Tuesday, March 8, 2011

today was a better day for the treadmill because...
it's still facing a wall, but it's nearer the TV, so i can watch and walk (which lets you know how to time the walk).
i got up early enough to do it
i had an unusual schedule this morning, so i was able to get up and go the distance, eat breakfast and then do it a second time.

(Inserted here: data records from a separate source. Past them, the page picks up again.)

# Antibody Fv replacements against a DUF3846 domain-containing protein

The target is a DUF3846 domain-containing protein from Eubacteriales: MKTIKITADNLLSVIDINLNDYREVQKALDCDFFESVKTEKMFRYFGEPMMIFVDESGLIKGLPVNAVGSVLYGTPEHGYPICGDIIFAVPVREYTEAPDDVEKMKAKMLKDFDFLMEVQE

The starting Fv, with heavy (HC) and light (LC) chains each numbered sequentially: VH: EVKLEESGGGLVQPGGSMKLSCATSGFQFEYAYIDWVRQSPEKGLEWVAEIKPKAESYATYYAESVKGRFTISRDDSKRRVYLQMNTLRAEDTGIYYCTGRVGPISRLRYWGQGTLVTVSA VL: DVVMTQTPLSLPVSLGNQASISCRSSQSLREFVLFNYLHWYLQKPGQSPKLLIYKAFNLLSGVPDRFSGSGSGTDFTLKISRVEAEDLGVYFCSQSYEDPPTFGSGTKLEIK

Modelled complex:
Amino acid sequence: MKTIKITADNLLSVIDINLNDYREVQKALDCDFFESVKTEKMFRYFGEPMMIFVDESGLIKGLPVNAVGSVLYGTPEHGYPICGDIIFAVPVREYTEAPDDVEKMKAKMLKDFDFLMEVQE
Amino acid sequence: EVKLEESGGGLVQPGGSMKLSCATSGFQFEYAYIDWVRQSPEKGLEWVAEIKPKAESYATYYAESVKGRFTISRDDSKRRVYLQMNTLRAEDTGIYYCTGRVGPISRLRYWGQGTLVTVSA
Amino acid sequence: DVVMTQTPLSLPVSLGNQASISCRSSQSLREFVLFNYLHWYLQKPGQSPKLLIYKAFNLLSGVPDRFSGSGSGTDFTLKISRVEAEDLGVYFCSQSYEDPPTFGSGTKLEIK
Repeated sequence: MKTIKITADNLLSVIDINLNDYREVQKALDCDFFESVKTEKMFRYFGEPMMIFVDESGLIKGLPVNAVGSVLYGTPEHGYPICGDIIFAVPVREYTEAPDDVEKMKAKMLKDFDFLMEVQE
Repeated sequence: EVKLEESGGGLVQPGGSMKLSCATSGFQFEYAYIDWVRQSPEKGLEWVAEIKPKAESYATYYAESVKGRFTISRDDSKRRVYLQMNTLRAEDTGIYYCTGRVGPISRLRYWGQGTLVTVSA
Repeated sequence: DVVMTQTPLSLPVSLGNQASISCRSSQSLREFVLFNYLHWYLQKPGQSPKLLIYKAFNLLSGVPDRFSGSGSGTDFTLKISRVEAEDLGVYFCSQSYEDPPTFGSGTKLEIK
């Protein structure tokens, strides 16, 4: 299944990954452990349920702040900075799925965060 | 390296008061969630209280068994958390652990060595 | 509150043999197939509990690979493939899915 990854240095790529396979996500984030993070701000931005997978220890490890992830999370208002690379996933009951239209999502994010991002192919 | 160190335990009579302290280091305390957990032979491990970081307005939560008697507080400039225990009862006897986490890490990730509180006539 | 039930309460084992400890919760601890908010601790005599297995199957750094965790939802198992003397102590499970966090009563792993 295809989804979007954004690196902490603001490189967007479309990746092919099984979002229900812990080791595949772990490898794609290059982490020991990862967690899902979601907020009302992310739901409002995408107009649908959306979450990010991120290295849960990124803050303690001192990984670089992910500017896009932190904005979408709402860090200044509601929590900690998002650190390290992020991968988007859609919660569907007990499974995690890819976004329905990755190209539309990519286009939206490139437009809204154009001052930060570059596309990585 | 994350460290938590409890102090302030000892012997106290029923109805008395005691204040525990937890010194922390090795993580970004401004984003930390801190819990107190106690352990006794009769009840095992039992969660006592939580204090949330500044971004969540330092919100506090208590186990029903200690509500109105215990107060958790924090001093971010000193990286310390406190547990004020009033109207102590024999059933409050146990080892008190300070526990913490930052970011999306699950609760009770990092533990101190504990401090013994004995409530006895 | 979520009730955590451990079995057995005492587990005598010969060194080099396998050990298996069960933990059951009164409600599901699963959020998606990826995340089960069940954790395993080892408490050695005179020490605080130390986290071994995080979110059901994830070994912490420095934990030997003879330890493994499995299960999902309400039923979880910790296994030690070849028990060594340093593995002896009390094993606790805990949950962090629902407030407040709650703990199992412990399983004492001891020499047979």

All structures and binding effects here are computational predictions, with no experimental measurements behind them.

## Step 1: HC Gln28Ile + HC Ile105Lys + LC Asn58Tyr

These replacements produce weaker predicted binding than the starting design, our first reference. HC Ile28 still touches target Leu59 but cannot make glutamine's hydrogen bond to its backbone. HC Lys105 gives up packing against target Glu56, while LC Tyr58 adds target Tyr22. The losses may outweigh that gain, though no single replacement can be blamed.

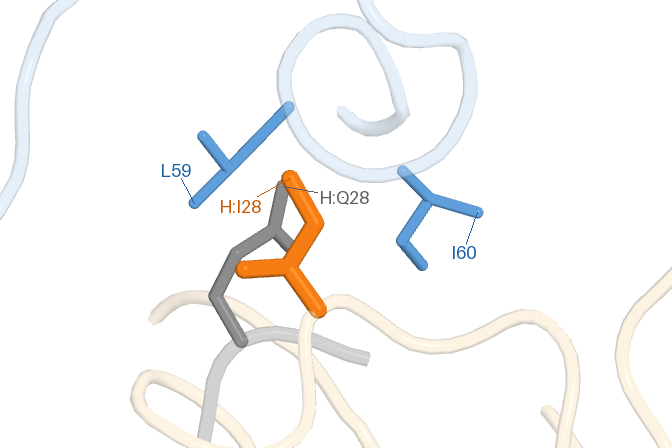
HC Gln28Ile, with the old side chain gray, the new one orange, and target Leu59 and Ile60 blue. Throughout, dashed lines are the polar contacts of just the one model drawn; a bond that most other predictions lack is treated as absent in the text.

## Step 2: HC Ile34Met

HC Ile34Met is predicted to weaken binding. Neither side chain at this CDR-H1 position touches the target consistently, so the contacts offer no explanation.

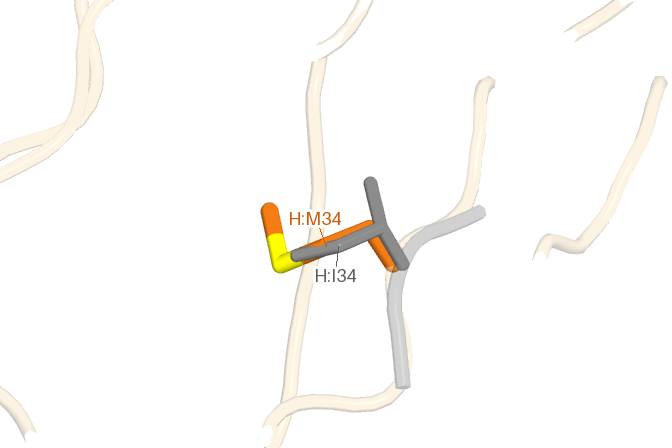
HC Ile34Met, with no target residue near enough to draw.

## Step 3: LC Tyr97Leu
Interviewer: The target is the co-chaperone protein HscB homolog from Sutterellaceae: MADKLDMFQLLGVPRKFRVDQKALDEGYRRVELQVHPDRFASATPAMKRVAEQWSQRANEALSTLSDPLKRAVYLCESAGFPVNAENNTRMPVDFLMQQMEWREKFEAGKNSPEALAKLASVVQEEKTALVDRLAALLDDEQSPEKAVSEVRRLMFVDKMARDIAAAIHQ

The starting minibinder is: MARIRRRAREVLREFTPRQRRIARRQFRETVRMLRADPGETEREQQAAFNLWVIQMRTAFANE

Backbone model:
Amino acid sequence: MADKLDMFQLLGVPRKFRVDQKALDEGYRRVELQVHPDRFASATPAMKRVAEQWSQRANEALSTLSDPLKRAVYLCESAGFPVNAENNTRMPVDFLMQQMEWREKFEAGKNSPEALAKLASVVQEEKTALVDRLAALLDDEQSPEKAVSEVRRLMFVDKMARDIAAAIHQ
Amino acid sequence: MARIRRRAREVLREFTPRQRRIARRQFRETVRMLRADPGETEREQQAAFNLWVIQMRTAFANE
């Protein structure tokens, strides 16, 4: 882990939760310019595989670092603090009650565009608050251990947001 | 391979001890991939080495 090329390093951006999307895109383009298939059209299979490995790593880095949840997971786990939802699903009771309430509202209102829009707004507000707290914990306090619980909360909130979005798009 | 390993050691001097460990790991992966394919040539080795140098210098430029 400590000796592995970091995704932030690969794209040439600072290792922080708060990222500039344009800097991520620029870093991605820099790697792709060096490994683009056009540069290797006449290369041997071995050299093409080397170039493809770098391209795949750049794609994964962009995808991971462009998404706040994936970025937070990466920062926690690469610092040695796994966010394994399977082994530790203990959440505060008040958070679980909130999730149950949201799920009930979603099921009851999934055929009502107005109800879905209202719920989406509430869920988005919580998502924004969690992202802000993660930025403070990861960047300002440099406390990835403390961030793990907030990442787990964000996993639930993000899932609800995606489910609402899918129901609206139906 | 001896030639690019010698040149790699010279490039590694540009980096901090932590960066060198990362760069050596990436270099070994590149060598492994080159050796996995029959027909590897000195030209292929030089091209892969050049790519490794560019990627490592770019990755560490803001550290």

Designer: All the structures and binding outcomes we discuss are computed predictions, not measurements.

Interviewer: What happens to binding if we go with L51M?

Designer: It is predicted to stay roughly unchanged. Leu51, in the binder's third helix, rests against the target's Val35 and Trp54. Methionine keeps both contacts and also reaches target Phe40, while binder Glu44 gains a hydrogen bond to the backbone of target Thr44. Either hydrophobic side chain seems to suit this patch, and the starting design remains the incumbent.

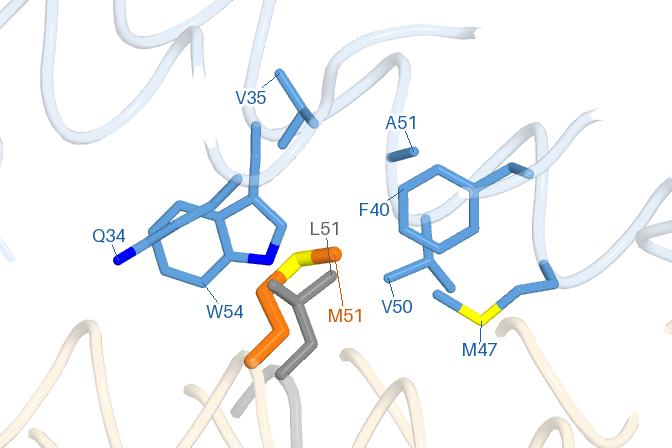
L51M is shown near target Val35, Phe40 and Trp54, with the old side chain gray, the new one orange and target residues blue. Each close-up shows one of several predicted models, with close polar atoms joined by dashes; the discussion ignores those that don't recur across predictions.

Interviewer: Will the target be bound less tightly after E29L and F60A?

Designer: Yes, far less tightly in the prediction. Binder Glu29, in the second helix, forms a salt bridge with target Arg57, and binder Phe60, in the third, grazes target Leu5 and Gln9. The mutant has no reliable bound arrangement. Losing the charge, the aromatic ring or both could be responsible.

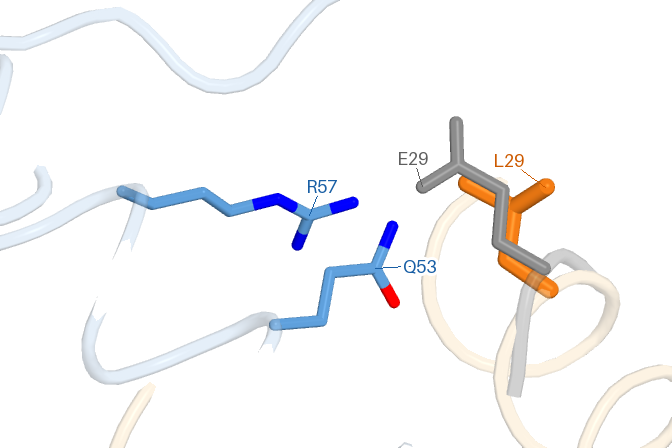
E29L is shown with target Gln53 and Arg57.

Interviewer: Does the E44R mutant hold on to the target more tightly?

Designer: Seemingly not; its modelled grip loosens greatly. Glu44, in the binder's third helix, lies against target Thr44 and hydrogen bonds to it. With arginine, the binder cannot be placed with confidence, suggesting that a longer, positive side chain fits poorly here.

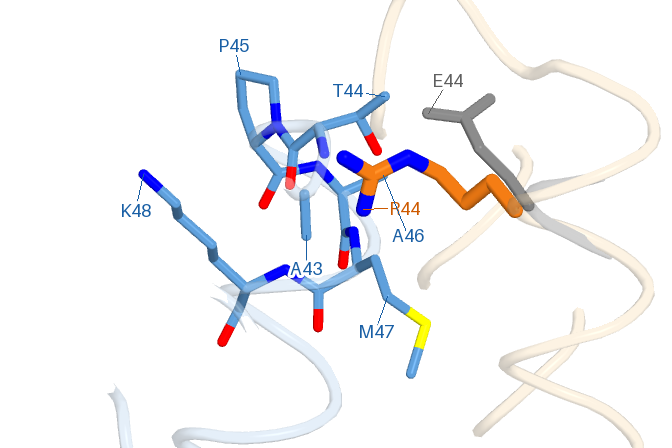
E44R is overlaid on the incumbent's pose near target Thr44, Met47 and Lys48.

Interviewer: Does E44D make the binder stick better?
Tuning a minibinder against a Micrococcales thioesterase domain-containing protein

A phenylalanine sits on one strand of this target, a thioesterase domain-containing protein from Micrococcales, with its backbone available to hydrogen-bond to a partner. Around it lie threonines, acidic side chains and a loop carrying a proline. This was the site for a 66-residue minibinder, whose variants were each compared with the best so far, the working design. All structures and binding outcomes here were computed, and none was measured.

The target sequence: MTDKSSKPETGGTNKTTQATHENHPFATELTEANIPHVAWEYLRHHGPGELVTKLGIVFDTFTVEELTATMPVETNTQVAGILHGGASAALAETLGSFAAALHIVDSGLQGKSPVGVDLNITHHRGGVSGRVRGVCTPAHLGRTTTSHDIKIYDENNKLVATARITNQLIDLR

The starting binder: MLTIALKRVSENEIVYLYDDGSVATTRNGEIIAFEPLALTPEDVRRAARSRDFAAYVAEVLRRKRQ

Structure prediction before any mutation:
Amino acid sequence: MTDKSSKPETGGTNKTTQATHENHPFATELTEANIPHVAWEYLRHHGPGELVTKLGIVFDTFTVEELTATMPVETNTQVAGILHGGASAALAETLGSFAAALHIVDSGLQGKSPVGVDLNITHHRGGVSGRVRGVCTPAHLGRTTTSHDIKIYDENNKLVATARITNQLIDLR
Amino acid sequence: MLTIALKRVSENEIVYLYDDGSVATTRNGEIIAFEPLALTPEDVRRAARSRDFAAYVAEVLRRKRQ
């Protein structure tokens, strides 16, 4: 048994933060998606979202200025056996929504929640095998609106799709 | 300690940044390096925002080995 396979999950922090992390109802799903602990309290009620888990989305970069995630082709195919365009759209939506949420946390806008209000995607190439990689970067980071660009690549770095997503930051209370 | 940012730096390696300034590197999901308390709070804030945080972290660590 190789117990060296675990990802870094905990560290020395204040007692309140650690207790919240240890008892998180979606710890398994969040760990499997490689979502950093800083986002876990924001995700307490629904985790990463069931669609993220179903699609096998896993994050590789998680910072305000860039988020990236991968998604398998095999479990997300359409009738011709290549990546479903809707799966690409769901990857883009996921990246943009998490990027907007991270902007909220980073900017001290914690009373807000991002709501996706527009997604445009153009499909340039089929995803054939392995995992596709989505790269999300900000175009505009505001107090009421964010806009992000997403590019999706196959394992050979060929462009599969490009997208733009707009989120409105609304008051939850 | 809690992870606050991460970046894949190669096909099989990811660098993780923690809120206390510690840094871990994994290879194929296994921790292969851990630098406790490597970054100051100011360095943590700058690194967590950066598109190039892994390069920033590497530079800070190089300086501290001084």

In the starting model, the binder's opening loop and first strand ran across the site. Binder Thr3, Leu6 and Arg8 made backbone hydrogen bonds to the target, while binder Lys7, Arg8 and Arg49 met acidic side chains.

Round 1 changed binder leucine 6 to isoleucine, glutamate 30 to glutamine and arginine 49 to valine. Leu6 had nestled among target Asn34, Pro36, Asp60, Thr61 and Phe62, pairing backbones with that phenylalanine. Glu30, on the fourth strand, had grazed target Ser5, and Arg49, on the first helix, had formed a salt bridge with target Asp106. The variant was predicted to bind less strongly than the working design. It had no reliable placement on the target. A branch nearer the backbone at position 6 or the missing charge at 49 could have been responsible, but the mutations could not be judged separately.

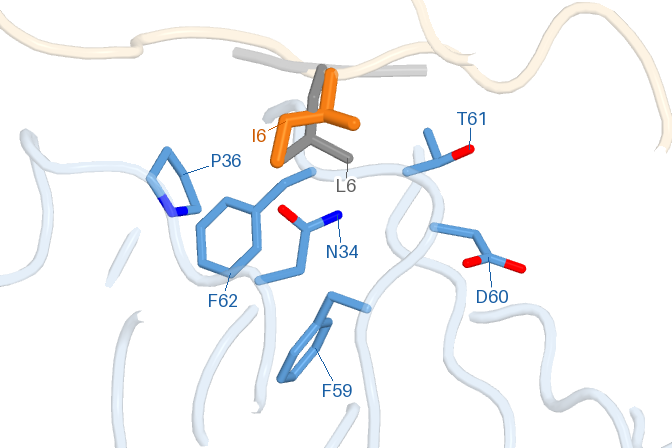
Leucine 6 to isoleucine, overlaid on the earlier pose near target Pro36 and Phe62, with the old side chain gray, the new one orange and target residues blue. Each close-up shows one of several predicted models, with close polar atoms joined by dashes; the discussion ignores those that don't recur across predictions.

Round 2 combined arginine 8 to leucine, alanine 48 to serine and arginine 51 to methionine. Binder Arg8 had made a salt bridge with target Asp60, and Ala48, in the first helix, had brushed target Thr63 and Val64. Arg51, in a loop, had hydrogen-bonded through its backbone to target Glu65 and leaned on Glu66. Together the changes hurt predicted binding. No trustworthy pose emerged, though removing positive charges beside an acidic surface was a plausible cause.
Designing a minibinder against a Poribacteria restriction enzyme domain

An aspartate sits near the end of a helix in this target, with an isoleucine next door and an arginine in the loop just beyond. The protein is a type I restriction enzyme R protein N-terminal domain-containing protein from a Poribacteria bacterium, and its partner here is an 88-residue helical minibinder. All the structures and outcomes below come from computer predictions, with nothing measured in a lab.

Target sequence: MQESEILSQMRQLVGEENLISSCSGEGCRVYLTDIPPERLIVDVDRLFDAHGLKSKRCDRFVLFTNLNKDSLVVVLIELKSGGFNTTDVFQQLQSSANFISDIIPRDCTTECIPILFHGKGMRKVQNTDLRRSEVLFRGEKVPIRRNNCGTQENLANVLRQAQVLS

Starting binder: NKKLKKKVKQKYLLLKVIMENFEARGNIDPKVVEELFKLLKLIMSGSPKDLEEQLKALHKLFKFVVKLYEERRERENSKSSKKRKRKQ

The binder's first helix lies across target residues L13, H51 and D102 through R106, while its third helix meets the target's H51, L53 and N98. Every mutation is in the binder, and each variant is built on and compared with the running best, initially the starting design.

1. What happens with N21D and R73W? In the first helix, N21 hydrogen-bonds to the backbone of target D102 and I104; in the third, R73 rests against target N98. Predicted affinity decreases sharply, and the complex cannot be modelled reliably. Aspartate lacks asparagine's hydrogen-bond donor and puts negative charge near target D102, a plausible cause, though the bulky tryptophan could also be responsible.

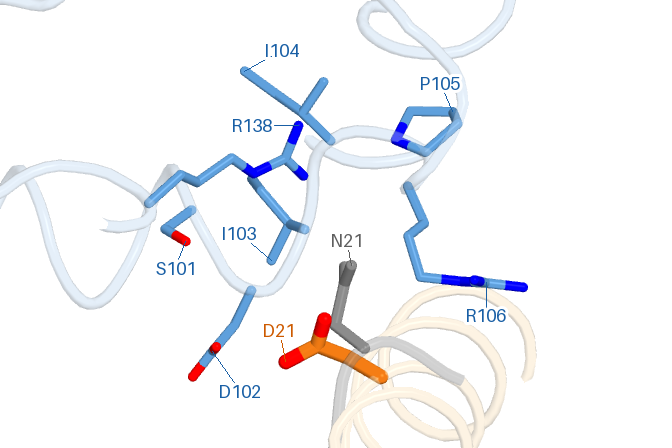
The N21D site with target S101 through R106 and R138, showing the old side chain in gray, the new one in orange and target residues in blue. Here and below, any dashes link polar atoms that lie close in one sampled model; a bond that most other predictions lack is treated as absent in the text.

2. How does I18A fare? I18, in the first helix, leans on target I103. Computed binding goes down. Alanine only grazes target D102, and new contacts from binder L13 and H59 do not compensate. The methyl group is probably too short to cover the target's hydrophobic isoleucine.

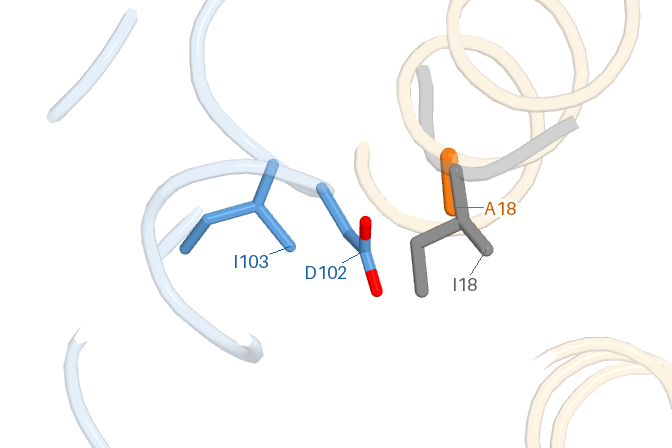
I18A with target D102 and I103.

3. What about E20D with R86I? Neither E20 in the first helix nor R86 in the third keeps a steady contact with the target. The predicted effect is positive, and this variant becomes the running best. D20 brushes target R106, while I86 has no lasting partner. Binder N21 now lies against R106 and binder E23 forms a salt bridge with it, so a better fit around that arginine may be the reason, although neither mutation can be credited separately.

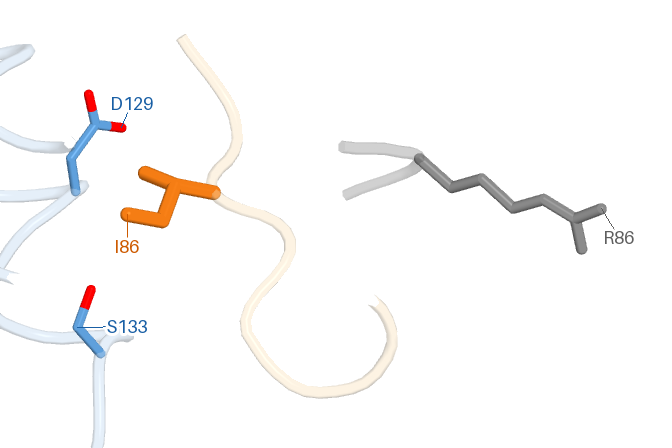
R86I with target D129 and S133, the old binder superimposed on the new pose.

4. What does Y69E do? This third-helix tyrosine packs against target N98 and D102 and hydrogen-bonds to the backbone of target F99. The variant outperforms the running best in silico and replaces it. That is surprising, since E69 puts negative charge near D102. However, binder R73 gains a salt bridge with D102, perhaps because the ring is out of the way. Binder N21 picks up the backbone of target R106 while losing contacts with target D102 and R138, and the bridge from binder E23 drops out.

small steps, people. that's what it takes.

Monday, March 7, 2011

so, here's the spring break dilemma:
do you use the time off to catch up/work ahead or do you actually enjoy a break?
i'm not sure how my calendar will reflect it, but i really want to just enjoy a break.
...and then i feel guilty for wasteing time.
...and then i smile broadly because this is the hardest decision i have to make this week. i am blessed.

Sunday, March 6, 2011

not a good weekend for treadmilling...
rather, it was a perfect weekend to treadmil: rainy, windy, chilly, etc.
i just did't make it on the beast.
but, it's a new dawn of a new day in a new week. overcoming is about taking one step at a time. like a treadmill, you sometimes feel like you're stepping and stepping and not going anywhere. but often times, the destination is not as important as the journey and what you "get" from it is not nearly as important as what you put into it.

Friday, March 4, 2011

day two of treadmill was a little better.
i learned two things about myself today:
first, i have a phobia of falling off the back of the treadmill if i lengthen my stride (long-legged people are like that).
second, i've got to find some appropriate workout music. the shuffle on my zune just ain't cutting it.

Thursday, March 3, 2011

day one of treadmill did not go as well as planned. the fact that i was facing a wall instead of the wide-open road was probably part of the problem...at least that's my story and i'm sticking to it.

Monday, February 28, 2011

i haven't been in a very write-y mood of late. in fact, i see that it's been 6 months since i entered anything here in the blog. then today i woke up a little early and couldn't get back to sleep--which isn't such a big deal, it was only about 30 minutes before the alarm, so i decided to get up and do some wii exercise.
i logged into my wiifit user and what'dya know? it's been about 6 months since i wii'd. i'm seeing a trend here.
and apparently, since it's been 6 months since the wii was used, it needed new batteries...so i fought with that for a bit.
in the end, i never did get to the exercise part, but i did weigh in. um...yeah... that's gotta change.
for my loyal readers, all 4 of you (my own mother nor wife actually read this), i want to remind you that this blog is for me, not you. i'm not here to dispel great insight or knowledge. i blog to collect my thoughts and to throw them out there so that people can respond if they want to.
well, despite it all, i don't have a game plan. i don't know what i'm going to do about it. i'm not going to crash diet, but likely, if someone offered me poor quality cookies, i'd eat too many.
and in case you haven't figured it out yet, while my up-scale is my point of view, i am fully aware that things in my heart and head aren't quite right. that's what actually needs to change.

dear Jesus, i need your help to...well, i'm not sure what i need to do, but i rely on you.